Palavras de Paulo Cafôfo, proferidas no âmbito de uma reunião entre a candidatura do PS-M às eleições legislativas regionais e o reitor da UMa. Uma altura em que o candidato socialista frisou a importância da Academia enquanto “eixo estratégico para o desenvolvimento da Região”.
O líder socialista regional entende que o Governo Regional tem de ter na Universidade o seu parceiro em áreas que são absolutamente imprescindíveis, nomeadamente o Turismo, a Saúde, o Mar e a formação de professores e, como tal, compromete-se, com um Executivo socialista, a estabelecer um contrato-programa plurianual no valor de três milhões de euros por ano, precisamente para que estas áreas possam ser contempladas.
Cafôfo disse ser importante que o curso de Medicina possa ser leccionado na sua totalidade na Região, atendendo também ao facto de a Madeira vir a ter um Hospital Central e Universitário.
Por outro, defendeu que possamos ter uma escola internacional de turismo ligada à Universidade, uma vez que “somos uma região onde o turismo é uma referência, mas não temos aqui uma formação que seja referência”.
Além disso, o candidato do PS à presidência do Governo Regional considerou ser importante a criação de um curso ligado às tecnologias do mar.
“Somos uma região atlântica e temos um potencial muito grande que está subaproveitado, pelo que o conhecimento e a investigação na área do mar seriam fundamentais”, sustentou.

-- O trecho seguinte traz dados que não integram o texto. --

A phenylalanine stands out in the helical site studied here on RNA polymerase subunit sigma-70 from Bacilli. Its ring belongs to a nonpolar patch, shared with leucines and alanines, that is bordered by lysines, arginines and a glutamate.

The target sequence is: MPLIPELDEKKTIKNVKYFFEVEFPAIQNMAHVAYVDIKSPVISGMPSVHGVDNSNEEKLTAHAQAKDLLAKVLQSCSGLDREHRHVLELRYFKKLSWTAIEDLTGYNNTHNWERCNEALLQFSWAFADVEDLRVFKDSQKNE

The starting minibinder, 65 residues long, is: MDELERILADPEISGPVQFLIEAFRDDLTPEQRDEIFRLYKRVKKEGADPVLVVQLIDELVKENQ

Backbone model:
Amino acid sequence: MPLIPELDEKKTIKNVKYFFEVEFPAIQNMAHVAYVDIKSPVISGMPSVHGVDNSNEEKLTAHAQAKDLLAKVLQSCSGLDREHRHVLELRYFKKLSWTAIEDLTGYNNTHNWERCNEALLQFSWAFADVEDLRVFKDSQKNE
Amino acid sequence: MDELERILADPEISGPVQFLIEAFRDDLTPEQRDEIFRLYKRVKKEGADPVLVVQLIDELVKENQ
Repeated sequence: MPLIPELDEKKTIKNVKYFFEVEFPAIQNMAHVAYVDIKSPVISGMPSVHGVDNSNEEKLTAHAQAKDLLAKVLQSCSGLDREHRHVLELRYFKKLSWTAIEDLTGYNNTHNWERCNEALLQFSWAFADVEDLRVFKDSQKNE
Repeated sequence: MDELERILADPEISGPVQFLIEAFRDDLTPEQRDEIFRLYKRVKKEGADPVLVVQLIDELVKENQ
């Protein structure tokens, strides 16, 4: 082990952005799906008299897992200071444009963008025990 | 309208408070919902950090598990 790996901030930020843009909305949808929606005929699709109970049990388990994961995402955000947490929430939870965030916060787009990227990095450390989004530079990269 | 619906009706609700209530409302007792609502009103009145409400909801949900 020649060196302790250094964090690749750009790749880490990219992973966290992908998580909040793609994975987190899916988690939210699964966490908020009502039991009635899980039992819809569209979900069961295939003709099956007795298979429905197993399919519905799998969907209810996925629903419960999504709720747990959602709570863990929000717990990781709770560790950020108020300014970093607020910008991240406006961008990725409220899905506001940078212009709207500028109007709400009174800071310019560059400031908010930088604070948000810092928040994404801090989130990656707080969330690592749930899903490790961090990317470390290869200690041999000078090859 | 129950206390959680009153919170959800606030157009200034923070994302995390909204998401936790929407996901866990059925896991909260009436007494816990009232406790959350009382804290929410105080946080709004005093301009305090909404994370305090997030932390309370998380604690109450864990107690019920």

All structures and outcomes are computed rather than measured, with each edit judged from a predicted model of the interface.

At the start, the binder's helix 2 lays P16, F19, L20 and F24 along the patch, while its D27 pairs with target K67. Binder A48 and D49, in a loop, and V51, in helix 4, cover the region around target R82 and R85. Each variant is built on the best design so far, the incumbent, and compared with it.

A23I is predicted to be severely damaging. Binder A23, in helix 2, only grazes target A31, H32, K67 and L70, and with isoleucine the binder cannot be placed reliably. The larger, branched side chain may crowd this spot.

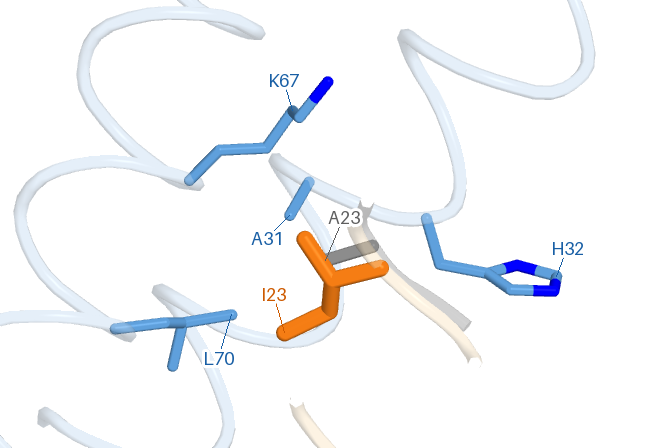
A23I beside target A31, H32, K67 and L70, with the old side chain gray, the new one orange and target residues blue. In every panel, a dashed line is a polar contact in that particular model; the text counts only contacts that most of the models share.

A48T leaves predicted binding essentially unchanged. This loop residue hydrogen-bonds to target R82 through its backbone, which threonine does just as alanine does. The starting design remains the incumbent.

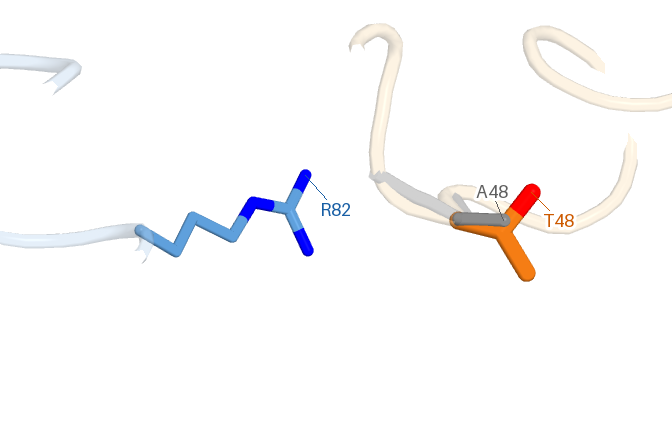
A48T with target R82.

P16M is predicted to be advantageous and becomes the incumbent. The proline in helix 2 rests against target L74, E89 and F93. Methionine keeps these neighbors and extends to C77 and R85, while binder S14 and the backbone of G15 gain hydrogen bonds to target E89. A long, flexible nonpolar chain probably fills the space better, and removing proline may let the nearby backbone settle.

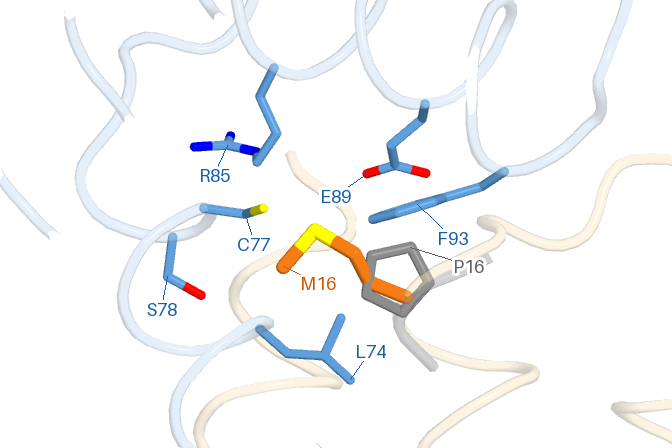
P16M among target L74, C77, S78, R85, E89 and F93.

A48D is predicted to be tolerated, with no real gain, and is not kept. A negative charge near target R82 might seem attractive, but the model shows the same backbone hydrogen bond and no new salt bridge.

Referiu ainda que a UMa pode ter um papel determinante na formação de professores, tendo em conta a falta de docentes que se verifica actualmente.

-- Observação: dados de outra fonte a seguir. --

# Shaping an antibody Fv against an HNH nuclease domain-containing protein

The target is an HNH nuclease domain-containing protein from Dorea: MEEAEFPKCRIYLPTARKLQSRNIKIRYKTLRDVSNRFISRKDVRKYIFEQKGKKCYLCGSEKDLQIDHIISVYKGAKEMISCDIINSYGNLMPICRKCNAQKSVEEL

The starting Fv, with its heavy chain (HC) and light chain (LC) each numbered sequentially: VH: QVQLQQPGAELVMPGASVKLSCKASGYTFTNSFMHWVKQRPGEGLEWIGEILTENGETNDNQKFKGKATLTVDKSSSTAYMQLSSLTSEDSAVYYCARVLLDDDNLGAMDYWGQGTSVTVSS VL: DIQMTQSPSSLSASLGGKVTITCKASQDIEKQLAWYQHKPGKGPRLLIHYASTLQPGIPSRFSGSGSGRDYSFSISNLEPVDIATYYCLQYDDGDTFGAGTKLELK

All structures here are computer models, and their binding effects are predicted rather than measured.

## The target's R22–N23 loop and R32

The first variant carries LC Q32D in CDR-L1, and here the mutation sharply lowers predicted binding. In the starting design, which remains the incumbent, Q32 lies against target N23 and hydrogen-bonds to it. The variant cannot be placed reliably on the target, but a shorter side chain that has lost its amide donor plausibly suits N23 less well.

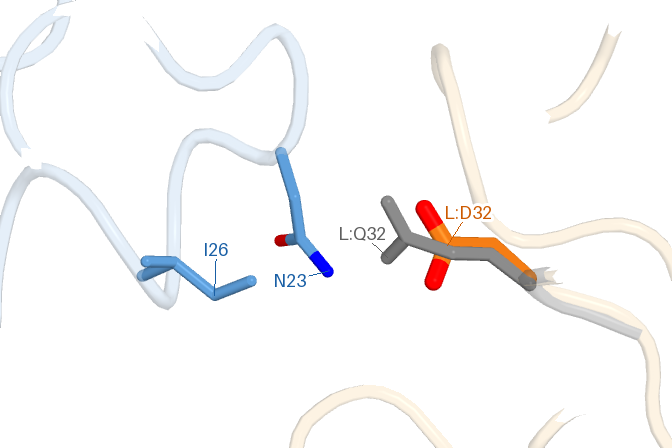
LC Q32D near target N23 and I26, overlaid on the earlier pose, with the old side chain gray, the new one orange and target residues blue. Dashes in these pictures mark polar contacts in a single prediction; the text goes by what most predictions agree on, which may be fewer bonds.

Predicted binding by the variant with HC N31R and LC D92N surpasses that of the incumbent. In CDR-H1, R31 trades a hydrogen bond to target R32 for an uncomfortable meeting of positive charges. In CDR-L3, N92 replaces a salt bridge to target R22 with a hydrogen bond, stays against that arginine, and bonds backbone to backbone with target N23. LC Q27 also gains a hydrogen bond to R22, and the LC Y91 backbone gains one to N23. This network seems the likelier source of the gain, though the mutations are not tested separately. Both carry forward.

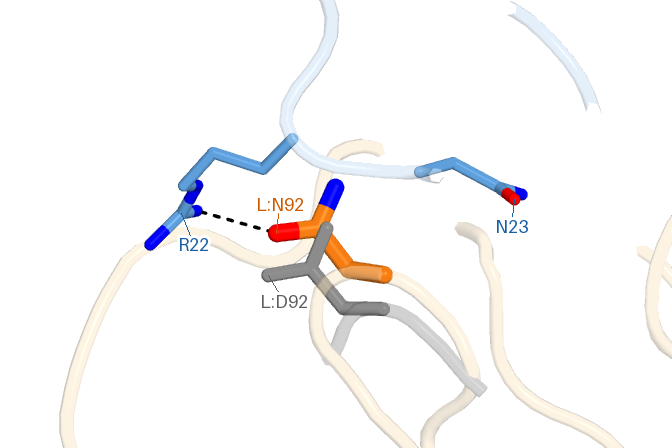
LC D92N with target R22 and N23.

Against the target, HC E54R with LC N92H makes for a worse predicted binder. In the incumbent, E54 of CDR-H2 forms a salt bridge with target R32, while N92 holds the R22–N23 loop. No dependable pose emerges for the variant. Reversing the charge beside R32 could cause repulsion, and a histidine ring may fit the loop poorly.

“Para nós, a Universidade da Madeira não é marginal no desenvolvimento da Região. Pelo contrário, tem de ser integrada numa acção estratégica concertada com o Governo Regional nestas quatro áreas que para nós são essenciais”, frisou.
Paulo Cafôfo deixou ainda a garantia de que, com um Governo do PS, os estudantes madeirenses no ensino superior deixarão de pagar propinas.